Tes IQ adalah salah satu bentuk tes normal yang terkenal. Mereka membandingkan tingkat keterampilan "normal" dengan siswa perorangan pada usia yang sama.
Tes kecerdasan (juga disebut instrumen) diterbitkan dalam beberapa bentuk:
- Tes kecerdasan kelompok biasanya terdiri dari buku uji kertas dan lembar penilaian yang dipindai. Tes prestasi kelompok, yang menilai bidang akademik, terkadang termasuk ukuran kognitif. Secara umum, tes kelompok tidak disarankan untuk mengidentifikasi anak penyandang disabilitas. Namun dalam beberapa kasus, mereka dapat membantu sebagai ukuran skrining untuk mempertimbangkan apakah pengujian lebih lanjut diperlukan dan dapat memberikan informasi latar belakang yang baik pada sejarah akademik anak.

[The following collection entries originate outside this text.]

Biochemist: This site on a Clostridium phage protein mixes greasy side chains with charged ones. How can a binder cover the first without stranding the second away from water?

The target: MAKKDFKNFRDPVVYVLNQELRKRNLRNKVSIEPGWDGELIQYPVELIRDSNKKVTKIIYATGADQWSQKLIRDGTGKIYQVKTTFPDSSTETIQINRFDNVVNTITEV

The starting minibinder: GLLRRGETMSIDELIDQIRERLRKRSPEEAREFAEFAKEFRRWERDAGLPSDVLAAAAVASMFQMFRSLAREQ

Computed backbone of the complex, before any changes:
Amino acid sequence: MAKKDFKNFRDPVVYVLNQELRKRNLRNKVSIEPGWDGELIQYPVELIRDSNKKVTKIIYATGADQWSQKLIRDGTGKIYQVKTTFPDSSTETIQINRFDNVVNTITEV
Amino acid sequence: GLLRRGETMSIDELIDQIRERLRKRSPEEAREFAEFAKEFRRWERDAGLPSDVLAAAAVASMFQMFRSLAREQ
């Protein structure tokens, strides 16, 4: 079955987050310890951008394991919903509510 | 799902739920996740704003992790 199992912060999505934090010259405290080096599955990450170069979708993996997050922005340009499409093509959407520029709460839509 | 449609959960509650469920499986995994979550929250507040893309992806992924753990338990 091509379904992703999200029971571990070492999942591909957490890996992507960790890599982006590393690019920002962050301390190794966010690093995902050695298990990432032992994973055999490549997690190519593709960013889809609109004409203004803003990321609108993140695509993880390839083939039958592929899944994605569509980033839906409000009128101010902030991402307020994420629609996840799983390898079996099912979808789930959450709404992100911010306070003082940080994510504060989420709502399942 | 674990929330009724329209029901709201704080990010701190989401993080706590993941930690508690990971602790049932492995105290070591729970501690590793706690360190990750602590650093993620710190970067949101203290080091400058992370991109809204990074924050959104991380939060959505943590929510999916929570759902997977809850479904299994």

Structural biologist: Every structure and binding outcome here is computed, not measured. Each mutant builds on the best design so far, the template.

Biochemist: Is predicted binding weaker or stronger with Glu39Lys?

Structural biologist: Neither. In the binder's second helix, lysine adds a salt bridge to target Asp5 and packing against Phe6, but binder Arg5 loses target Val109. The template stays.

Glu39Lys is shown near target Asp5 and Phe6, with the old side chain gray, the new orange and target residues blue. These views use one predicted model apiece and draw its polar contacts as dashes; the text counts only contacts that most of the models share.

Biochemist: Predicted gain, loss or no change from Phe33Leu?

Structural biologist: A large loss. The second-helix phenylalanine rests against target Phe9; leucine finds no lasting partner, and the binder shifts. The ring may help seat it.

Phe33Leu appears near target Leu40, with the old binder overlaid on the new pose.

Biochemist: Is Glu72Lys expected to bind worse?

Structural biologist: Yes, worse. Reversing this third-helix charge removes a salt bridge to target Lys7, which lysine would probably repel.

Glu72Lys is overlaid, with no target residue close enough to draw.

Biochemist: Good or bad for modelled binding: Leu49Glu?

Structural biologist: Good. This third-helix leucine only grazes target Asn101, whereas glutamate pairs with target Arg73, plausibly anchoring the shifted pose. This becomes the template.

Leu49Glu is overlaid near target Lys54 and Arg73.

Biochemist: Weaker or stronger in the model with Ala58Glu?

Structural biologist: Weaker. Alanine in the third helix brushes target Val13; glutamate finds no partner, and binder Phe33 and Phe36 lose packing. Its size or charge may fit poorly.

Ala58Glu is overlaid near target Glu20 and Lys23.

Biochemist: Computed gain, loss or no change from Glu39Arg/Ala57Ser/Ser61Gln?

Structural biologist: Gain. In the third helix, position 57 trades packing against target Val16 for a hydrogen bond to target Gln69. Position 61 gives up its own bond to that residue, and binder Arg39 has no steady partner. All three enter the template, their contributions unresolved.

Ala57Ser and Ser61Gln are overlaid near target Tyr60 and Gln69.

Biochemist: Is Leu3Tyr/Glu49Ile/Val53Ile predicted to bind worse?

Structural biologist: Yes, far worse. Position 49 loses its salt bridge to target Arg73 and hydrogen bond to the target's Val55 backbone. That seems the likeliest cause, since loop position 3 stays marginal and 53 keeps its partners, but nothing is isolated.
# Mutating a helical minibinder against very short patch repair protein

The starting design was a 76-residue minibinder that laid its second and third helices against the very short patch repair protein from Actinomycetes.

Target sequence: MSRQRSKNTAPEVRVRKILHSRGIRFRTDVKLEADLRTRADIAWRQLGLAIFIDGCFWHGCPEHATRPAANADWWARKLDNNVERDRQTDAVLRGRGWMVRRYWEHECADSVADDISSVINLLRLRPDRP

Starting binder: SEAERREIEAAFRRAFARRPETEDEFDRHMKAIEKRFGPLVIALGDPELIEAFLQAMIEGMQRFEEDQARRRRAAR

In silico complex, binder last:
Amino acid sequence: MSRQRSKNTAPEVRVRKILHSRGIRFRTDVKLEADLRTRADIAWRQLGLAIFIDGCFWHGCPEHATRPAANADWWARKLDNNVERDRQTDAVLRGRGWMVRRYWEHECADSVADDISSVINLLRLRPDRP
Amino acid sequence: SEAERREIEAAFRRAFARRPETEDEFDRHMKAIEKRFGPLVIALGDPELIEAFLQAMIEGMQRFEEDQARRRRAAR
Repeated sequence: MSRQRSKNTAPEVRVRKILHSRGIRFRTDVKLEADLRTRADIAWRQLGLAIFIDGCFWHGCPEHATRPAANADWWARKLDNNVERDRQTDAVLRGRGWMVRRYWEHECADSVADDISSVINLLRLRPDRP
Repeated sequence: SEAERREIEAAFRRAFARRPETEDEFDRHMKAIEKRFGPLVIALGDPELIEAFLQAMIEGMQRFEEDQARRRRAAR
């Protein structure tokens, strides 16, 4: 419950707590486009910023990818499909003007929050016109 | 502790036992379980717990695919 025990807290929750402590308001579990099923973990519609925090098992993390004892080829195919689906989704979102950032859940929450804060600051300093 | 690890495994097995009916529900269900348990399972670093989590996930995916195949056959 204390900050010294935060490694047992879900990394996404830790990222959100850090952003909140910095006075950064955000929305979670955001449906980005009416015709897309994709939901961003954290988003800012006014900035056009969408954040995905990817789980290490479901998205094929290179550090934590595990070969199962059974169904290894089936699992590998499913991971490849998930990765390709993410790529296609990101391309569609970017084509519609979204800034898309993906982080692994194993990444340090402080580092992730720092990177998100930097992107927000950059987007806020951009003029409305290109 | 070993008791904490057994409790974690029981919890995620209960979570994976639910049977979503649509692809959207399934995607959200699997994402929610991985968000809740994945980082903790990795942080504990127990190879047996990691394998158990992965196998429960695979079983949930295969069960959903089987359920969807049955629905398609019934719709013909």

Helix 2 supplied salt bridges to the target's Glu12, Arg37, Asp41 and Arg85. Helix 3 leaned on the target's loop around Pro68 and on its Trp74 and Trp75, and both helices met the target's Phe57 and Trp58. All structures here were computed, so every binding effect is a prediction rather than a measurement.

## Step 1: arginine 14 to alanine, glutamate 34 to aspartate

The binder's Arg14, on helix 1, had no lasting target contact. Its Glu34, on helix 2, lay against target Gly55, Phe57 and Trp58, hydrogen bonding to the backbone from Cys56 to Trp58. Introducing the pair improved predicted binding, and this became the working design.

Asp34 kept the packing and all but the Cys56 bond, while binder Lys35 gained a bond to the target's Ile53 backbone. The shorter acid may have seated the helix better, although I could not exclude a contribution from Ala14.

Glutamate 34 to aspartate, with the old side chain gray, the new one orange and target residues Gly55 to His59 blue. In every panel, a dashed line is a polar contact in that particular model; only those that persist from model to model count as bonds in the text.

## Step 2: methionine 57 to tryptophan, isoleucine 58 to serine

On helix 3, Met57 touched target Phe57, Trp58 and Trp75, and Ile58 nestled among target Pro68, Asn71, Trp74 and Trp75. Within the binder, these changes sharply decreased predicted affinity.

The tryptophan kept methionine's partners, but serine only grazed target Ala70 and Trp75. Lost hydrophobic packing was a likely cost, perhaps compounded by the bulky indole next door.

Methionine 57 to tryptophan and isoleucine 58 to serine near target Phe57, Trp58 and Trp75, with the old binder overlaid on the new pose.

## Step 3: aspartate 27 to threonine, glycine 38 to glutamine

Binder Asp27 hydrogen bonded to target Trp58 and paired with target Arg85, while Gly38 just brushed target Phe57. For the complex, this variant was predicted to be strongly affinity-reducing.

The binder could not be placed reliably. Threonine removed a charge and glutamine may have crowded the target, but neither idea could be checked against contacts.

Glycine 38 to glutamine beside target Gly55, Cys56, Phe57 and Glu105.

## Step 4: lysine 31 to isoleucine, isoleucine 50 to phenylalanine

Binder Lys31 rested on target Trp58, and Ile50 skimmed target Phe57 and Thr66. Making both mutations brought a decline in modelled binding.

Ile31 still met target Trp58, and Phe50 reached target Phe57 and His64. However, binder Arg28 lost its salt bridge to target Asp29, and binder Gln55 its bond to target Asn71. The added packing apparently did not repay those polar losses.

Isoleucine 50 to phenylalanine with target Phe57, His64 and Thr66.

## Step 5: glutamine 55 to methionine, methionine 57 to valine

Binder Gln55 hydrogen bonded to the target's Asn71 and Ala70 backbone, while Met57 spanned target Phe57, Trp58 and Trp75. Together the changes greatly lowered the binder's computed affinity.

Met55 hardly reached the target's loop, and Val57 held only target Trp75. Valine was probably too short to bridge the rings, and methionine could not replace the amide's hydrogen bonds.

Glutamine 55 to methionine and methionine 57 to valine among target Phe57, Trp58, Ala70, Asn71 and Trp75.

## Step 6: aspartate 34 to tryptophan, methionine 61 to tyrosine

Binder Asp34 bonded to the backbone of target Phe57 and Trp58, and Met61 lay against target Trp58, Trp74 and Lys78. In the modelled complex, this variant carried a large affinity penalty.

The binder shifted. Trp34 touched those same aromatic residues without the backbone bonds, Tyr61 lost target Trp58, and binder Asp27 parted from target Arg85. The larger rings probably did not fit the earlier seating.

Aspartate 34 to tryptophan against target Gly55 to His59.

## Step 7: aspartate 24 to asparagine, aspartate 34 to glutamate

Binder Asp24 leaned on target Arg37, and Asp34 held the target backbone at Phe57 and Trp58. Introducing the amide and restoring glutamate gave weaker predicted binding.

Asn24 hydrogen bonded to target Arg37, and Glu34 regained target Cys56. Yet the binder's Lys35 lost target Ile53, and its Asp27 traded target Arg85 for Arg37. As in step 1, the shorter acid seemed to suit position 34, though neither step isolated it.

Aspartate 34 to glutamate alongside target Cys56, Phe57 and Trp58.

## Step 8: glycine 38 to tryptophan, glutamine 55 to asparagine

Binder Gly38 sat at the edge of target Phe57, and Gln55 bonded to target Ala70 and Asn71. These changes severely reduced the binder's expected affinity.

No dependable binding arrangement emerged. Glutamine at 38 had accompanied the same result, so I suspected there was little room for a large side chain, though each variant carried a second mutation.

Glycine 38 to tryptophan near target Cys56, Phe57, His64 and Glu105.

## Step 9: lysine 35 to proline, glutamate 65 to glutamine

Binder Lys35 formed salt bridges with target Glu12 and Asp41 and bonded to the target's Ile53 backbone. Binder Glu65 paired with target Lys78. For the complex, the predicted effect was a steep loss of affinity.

- Tes kecerdasan individu dapat mencakup beberapa jenis tugas dan mungkin melibatkan buku tes easel untuk menunjukkan tanggapan, teka-teki dan tugas-tugas seperti permainan, dan sesi tanya jawab. Beberapa tugas diberi batas waktu. Skala Kecerdasan Wechsler untuk Anak-Anak (WISC) dan Skala Intelijen Binet-Stanford, yang sebelumnya dikenal sebagai Tes Binet-Simon, adalah contoh-contoh tes kecerdasan individual. Tes WISC mencakup bahasa, simbol, dan pertanyaan berbasis kinerja sementara tes Stanford-Binet membantu untuk mendiagnosis siswa dengan ketidakmampuan kognitif.
- Tes komputerisasi menjadi lebih banyak tersedia, tetapi karena dengan semua tes, penguji harus mempertimbangkan kebutuhan anak sebelum memilih format ini.
- Tes kecerdasan nonverbal seperti Uji Komprehensif Inteligensi Nonverbal (CTONI), Tes Inteligen Nonverbal Universal - Edisi Kedua (UNIT2) digunakan untuk menilai siswa yang memiliki masalah pemrosesan bahasa atau mereka yang memiliki kemampuan bahasa Inggris terbatas. Dalam tes ini, tugas dirancang untuk menghilangkan kecerdasan verbal dari penilaian kemampuan penalaran anak dan untuk mengisolasi dan menilai kemampuan belajar visual siswa.